こんにちは、前田です。
先日、不動産屋さんのチラシに建売価格2800万円~2980万円と掲載されていました。土地と建物の価格です。その地域の土地の相場は35万円/坪以上です。土地の大きさは50坪程で区画されていました。すると土地の価格は、1750万円ぐらいになります。
そして、建物は木造2階建ての35坪ぐらいです。3LDKの間取りです。建売価格から土地を引くと建物の価格になりますので、
2980万円-1750万円=1230万円
になります。住宅会社の粗利益を25%位だとすると、920万円ぐらいが住宅建築の原価になります。
また、新聞広告の片隅には「800万円の家」ともありました。先ほどの建売価格で言うと、原価以下です。どの様に利益を上げているのか疑問ですね。

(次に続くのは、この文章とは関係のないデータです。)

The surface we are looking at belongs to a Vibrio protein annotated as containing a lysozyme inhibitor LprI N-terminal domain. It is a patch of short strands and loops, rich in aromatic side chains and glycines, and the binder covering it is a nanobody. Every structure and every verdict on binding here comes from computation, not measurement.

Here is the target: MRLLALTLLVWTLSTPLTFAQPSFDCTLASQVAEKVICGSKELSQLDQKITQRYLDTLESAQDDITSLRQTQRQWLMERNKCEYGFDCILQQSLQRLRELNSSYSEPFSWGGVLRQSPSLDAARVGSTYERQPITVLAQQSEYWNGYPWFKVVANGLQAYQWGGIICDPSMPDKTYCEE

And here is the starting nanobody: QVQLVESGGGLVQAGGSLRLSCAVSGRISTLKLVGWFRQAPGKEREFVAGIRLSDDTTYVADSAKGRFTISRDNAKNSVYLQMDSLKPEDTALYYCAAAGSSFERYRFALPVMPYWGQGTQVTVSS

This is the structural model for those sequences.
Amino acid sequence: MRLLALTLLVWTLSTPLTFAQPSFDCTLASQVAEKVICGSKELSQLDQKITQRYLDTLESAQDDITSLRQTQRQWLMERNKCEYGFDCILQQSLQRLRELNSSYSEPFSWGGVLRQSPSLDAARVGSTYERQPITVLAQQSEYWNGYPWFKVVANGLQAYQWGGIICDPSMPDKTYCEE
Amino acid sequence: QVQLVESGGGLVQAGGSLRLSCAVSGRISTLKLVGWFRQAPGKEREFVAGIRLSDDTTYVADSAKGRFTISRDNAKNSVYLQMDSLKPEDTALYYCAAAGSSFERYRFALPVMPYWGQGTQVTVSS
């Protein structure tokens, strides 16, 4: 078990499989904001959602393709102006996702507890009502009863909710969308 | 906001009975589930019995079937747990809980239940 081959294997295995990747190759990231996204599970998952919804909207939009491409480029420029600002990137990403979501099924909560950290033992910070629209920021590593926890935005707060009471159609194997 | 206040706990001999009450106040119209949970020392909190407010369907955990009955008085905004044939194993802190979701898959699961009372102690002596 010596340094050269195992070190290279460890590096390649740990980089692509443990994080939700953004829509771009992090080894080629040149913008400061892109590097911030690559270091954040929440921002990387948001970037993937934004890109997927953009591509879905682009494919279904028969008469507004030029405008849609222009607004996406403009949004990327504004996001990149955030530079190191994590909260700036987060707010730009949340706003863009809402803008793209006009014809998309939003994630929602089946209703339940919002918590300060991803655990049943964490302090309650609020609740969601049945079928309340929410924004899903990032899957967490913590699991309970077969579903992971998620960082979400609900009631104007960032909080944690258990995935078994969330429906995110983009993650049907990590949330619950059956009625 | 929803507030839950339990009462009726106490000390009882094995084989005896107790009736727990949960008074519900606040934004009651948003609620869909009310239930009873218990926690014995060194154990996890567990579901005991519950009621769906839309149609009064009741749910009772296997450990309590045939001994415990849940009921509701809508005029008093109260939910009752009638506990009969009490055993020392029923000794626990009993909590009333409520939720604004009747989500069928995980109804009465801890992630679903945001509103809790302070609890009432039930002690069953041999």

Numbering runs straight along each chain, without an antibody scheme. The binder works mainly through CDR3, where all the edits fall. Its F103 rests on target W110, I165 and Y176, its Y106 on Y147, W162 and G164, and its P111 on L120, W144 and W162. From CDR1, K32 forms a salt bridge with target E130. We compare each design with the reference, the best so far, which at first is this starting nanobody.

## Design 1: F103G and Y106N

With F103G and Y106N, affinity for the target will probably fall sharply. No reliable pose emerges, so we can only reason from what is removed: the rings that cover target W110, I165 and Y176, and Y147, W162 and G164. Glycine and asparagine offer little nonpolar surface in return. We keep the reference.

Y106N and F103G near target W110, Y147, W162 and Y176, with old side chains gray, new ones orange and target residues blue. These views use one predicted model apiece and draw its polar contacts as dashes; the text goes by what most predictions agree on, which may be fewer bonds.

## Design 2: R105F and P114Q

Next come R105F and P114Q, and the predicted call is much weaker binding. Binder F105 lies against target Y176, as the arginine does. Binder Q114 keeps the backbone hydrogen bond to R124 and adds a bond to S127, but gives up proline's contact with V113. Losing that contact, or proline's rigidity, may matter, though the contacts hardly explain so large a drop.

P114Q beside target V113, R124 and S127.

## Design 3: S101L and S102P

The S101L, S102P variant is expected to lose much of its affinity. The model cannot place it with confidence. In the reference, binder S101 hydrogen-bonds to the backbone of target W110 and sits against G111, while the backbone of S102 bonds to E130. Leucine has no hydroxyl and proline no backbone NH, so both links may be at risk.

住宅の価格を表示するのかは建築業界では決まりがありませんので、見積りに入っていない部分や別途工事があるので表示価格が間違って伝わるのです。
例えば、建築費用だけの価格で、設備機器や配線・配管などは別途工事とか 外部の埋設配管や土の搬入・搬出や整地や地盤改良は見積もりされていないとか、キッチンやユニットバスや外壁や屋根やサッシなどは、最低ランクになっている・・・。色々なカラクリがあるようです。
この様な事は、知らない方が多いので「800万円で家を建てられます!」と広告が出ると 「安いな~、話だけでも聞いてみようかな。」と関心を持つ方と「どうしてこんな低価格で出来るのかな?」と不審に思う方といらっしゃると思います。
あなた、どう思われますか?
私は、この様な広告を見ると、とても残念な気持ちになります。あなたには、家づくりを失敗して欲しくありません。価格だけを判断基準に出来るほど、家づくりは単純ではありません。
しかし、真剣に家づくりをしたい方にも間違った判断基準や価値観を植え付けてしまい 家づくりに失敗してしまう事例は、沢山あります。
単に価格を下げるだけなら、木材の質を落としたり、断熱を安価で薄いモノにしたり、基礎の厚みや鉄筋を少なくしたり、設備も最低限のモノにしたり、経験の少ない職人を採用したり、現場管理をしなかったり、建築士が設計をしないで営業がプランしたり・・・色々な方法で価格を下げる事が出来ます。
それよって、結露による健康被害(ハウスシック)や断熱・耐久・耐震性能の低下、住まわれてからのアフターサービスをしてもらえないなどのデメリットや危険も高くなります。
あなたは、どのような住まいに価値を感じますか?ブランドですか?営業マンの態度ですか?プラン集ですか?デザインですか?耐震性ですか?土地を扱っている会社ですか?それらは、住まう方によって価値観は違います。
ちなみに私が住まいに求める価値は・・・「毎日の暮らしが楽しく、あなたとご家族が永く幸せに暮らせること」です。これが最低限の条件になります。
もし家づくりに迷ったら一度冷静になって考えてみて下さい。あなたが求める住まいの価値とは何でしょう?
安さで家づくりを選んでしまうと、失敗してしまいます。ご注意ください。